In consequence of this accident the national managers had me leave the State of New York and take up the national campaign, which I did cheerfully. No one, of course, could fill Roosevelt's engagements, but the plan was to rescue the cause so far as possible, and I spoke in several of the larger cities where meetings had been scheduled for Roosevelt, princ.i.p.ally Chicago, Cincinnati, and Cleveland. My intense anxiety regarding the condition of my chief during this time was greatly relieved by a.s.suring telegrams from Mrs. Roosevelt and his nephew, George Emlen Roosevelt, who were both at his side.

Two final rallies were arranged in Madison Square Garden, New York--one on Wednesday, October 30th, for the national ticket, and the second on Friday, November 1st, for the State ticket. Roosevelt, though not well, considered himself sufficiently recovered to appear. His physicians, Doctors Lambert and Brewer, had prescribed no more campaign speeches, in fact, did not want him to go to these meetings; but he brushed aside their injunctions and left Oyster Bay for Madison Square.

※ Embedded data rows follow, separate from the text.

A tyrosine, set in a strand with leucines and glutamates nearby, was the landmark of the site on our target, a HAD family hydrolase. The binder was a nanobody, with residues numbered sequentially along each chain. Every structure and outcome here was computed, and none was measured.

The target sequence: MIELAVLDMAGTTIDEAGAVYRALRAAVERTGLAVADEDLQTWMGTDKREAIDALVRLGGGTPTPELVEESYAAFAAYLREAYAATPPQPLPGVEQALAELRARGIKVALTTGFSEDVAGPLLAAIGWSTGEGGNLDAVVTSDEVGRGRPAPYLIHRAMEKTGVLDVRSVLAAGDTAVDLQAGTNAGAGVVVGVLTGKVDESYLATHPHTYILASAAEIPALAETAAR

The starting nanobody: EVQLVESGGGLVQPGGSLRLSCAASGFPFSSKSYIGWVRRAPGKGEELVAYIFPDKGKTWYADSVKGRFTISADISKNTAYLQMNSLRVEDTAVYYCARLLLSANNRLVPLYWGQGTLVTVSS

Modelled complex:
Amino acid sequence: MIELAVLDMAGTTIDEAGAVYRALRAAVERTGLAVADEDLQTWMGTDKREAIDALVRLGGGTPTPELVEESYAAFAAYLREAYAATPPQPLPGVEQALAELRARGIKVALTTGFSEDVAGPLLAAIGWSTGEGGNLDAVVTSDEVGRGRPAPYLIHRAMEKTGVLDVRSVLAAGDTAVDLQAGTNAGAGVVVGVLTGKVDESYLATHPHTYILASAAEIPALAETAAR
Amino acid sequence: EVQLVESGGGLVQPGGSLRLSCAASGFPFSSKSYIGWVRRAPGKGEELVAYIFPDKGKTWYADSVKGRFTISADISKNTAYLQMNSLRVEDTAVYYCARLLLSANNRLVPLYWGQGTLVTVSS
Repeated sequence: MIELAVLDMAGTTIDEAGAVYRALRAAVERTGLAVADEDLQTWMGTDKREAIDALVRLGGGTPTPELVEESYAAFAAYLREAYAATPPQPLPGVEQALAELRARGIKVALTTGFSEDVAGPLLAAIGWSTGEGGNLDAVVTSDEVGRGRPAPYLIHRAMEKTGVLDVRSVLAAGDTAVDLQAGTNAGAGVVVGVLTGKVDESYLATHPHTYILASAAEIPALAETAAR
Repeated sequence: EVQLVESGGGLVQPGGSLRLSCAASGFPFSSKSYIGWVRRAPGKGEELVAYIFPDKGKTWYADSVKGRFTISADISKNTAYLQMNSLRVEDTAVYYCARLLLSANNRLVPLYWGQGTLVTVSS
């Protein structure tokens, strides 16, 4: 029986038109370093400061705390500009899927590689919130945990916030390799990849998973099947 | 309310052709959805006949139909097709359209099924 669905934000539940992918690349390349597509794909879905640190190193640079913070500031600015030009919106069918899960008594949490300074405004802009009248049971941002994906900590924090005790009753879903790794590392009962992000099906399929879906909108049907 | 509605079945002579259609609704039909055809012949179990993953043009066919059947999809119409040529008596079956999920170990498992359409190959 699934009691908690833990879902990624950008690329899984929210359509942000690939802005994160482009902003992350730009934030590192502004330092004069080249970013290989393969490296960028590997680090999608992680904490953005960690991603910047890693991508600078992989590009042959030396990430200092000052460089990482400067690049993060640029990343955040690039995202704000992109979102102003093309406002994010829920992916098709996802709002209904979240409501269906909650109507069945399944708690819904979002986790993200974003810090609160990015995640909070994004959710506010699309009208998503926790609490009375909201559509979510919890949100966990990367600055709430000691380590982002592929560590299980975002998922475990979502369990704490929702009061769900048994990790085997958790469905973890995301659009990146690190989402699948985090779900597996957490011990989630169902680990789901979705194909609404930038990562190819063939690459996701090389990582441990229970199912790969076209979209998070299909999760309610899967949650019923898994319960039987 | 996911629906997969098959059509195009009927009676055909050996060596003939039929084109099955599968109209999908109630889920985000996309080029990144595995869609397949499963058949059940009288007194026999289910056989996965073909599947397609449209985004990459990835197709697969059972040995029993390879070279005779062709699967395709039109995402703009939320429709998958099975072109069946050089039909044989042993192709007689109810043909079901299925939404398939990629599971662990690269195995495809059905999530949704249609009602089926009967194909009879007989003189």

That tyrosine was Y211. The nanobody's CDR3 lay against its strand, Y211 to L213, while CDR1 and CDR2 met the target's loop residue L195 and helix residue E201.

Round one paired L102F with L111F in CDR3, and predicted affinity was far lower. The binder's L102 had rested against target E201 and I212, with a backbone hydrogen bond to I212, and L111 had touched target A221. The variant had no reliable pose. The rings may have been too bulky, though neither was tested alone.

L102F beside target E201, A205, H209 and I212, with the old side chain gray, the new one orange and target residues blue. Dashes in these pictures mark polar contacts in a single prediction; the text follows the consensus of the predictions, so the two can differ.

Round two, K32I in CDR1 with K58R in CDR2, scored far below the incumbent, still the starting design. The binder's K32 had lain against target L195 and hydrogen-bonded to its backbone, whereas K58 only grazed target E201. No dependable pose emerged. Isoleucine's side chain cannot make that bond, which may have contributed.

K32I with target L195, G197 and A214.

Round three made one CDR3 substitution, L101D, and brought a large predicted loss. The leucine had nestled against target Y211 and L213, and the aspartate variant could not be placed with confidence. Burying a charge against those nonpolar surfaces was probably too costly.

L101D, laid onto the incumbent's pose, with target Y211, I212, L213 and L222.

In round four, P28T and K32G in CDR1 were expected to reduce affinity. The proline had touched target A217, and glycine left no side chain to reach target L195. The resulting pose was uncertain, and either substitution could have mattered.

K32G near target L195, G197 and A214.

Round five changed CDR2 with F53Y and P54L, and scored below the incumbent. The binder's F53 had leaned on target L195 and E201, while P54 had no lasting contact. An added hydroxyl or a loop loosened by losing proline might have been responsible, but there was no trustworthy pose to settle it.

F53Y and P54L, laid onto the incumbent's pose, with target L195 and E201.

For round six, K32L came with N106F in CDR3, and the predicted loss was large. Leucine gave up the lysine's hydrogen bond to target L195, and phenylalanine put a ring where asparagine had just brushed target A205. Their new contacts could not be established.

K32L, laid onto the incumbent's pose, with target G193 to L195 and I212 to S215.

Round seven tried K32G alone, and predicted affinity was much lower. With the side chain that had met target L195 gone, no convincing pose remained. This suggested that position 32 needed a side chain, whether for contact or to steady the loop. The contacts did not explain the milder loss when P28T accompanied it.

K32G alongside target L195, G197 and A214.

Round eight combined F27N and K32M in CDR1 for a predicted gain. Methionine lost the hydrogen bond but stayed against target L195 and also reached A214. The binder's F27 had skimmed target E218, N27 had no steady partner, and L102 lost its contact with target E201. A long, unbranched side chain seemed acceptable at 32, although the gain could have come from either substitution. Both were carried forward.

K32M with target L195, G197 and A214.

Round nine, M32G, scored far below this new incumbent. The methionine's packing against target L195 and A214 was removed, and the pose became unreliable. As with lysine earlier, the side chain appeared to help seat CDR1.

His presence at the national rally was his first public appearance since the shooting, and keyed-up the meeting to a high dramatic pitch. Fully eighteen thousand persons were in the auditorium and a few thousand more were outside clamoring for admission. When Roosevelt appeared on the platform, a roar of applause broke loose and continued for forty-five minutes.

Roosevelt's speech, characteristically, was confined to a plea for the Progressive cause and for the State ticket; no word for himself. He appeared in good form and to possess his usual vigor, although it was observed that he did not use his right arm. His speech was earnest, calm, and exalted, closing with what he called his political creed:

I am glad beyond measure that I am one of the many who in this fight have stood ready to spend and be spent, pledged to fight while life lasts the great fight for righteousness and for brotherhood and for the welfare of mankind.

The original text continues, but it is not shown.